Meisel thinks this aversion to vulnerability is related to a larger sense of disillusionment with the world. “It is very vogue to be cynical, to be pessimistic, to be an end-days thinker,” she says. “I think taking a protective stance is in line with having a cynical view of the future.”
“Vulnerability, in the form of genuineness, is the opposite of that,” she says.
In some ways, Gen Z is following in the footsteps of their elders—millennial irony was a much-discussed phenomenon of the early 2010s. But that ironic distance has given way to more sincere norms as millennials have arrived in middle age.
Wolfram finds millennials’ sincerity “revolting.” He points to how they respond to dating app prompts in the way they’re intended to be responded to. If the prompt asks the user to share their likes, for example, he often sees millennials “write two paragraphs of lists of everything that they actually like,” he says. “It’s very confusing.”
Gen Z’s fear of cringeyness might be cut from a different cloth than millennial irony. Wolfram thinks his “slice of Gen Z” is “much, much more irony-poisoned” than those just slightly younger or older, in part because the looming threat of being judged online has haunted his cohort from an early age. “A lot of it is learned,” he says. “I remember when I was a kid, I posted on Facebook this really sad-boy meme, and I got made fun of for it.”
Guilty by Association
Fully escaping the accusation of cringeyness in online dating might be a lost cause, because another cringeworthy offense, apparently, is simply being on a dating app in the first place.

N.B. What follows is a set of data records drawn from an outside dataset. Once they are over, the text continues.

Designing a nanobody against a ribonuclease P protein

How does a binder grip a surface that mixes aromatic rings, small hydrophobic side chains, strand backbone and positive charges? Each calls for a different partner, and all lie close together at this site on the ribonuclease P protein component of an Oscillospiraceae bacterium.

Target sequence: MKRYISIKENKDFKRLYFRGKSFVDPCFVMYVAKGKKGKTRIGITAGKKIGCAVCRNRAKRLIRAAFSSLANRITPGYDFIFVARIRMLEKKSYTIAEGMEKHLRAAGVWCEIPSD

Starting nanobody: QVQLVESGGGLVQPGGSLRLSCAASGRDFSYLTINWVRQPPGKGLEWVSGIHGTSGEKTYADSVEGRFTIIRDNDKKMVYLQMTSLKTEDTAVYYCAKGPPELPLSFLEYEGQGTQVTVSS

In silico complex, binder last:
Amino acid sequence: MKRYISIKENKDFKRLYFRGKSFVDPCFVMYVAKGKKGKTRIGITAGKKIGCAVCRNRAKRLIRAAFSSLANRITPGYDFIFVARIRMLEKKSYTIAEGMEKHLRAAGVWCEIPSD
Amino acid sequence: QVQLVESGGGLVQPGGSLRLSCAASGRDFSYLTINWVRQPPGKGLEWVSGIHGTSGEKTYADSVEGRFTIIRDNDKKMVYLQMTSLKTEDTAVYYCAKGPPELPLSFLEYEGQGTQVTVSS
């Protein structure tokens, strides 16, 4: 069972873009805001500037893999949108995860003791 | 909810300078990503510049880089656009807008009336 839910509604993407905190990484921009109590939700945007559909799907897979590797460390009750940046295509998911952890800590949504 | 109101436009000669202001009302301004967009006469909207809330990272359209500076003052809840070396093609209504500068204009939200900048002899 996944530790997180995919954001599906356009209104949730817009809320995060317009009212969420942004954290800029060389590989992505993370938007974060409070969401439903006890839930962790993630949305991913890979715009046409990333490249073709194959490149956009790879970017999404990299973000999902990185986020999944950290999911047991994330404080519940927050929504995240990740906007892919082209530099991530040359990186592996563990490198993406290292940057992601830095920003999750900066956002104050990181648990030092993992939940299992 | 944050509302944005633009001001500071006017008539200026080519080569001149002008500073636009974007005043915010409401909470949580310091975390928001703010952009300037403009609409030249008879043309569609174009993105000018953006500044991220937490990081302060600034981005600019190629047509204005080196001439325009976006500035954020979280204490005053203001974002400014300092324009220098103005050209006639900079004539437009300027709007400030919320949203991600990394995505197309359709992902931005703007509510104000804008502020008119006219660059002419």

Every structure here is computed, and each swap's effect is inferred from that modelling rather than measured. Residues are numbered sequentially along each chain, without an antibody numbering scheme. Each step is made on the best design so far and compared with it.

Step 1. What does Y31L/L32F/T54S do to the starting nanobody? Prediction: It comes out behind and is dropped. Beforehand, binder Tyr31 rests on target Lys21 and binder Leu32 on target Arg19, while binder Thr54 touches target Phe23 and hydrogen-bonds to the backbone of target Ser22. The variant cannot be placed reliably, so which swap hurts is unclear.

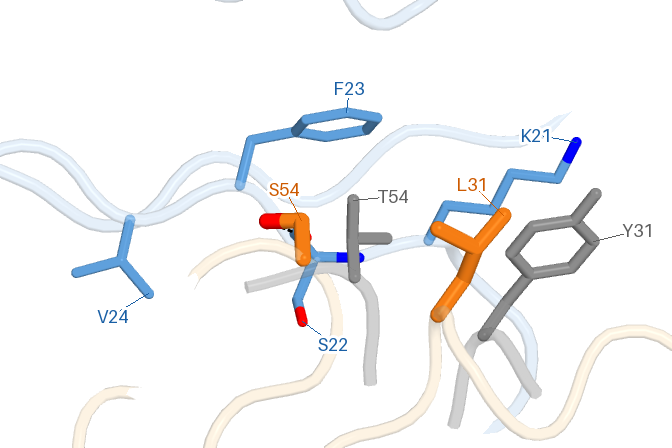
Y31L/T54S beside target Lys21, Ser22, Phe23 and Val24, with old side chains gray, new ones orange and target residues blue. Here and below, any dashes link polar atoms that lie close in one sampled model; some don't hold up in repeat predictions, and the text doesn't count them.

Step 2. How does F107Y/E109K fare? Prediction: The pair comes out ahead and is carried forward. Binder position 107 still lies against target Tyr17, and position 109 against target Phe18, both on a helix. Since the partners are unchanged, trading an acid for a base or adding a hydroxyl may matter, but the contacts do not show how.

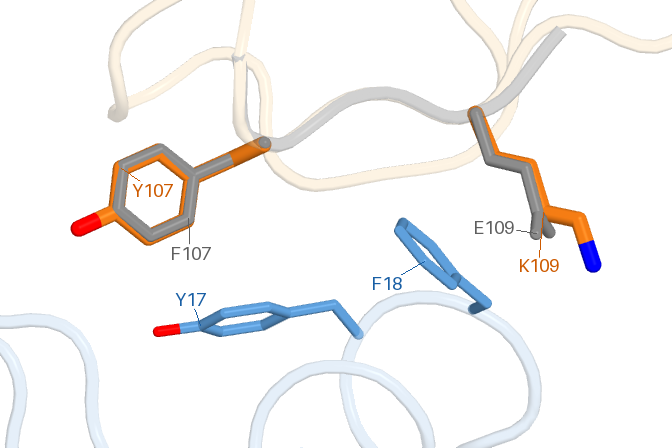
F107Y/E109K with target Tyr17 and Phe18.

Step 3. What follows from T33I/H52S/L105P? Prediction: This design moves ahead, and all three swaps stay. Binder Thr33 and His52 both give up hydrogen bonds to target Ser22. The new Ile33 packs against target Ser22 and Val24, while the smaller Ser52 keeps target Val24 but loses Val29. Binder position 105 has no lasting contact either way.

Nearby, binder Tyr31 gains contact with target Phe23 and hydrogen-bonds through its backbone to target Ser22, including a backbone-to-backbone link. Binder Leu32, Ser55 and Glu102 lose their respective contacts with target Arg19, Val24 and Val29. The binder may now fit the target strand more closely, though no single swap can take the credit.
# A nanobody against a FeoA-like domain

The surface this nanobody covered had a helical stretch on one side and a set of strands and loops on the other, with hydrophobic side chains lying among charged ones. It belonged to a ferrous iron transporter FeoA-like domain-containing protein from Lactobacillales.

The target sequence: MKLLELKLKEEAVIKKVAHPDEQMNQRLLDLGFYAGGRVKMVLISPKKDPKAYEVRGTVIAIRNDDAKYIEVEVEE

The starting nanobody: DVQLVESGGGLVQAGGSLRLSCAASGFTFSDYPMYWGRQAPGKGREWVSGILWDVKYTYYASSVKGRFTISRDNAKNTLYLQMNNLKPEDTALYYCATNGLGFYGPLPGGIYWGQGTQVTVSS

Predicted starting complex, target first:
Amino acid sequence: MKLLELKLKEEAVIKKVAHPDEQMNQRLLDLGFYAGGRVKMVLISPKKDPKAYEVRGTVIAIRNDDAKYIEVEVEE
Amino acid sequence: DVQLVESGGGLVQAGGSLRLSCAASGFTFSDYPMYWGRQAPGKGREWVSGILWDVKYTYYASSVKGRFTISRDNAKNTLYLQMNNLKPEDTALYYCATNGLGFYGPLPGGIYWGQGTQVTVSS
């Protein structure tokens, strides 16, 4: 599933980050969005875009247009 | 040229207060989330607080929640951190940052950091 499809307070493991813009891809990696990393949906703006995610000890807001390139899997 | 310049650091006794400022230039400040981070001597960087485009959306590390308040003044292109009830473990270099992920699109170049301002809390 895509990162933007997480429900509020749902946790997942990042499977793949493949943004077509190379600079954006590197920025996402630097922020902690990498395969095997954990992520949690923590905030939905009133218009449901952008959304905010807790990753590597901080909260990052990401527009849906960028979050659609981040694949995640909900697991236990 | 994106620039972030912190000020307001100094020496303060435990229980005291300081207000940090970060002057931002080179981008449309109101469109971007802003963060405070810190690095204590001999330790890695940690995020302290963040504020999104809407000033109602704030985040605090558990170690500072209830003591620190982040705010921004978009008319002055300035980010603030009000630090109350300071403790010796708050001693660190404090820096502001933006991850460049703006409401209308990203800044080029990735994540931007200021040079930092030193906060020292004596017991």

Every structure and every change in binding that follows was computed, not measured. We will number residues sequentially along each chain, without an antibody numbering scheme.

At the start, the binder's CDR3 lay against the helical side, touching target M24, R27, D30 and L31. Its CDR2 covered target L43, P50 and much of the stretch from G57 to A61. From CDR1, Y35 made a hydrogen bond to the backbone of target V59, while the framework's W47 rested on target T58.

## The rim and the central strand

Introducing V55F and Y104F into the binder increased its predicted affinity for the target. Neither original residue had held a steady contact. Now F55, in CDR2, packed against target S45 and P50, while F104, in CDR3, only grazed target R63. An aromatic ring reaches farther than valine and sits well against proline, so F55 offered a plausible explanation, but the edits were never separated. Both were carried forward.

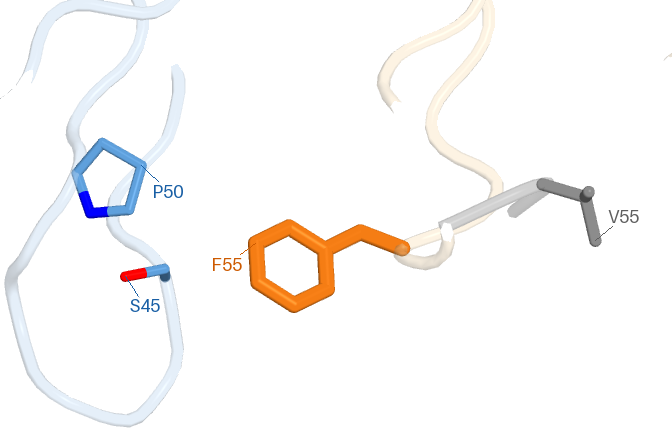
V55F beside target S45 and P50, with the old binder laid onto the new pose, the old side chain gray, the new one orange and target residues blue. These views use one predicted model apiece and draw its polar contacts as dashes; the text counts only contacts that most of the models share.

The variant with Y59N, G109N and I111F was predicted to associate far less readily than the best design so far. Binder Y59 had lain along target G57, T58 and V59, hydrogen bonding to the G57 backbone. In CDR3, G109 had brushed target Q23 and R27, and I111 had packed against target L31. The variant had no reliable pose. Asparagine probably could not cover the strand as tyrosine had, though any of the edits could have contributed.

“I feel like dating apps in general are already a little cringe,” says 24-year-old Manhattanite Erica Dick. She wants the profile of a prospective partner to reflect her discomfort. “There’s absolutely this idea of ‘Let us acknowledge that this is weird.’ I guess I’m looking for someone else who is feeling the same way as me.”
Since dating apps are already a tacit admission of the desire for a relationship, a profile that suggests you’re not taking the app too seriously may be part of an effort to offset the “cringe” inherent in just being there. Multiple people mentioned that, on Hinge, many list their “most irrational fear” or the “riskiest thing” they’ve ever done as “downloading this app.”
But Meisel thinks there’s hope. She sees some of her younger clients rebelling against the fear of cringe. “They’re seeing how that vulnerability and sincerity is necessary in order to create meaningful deep relationships.”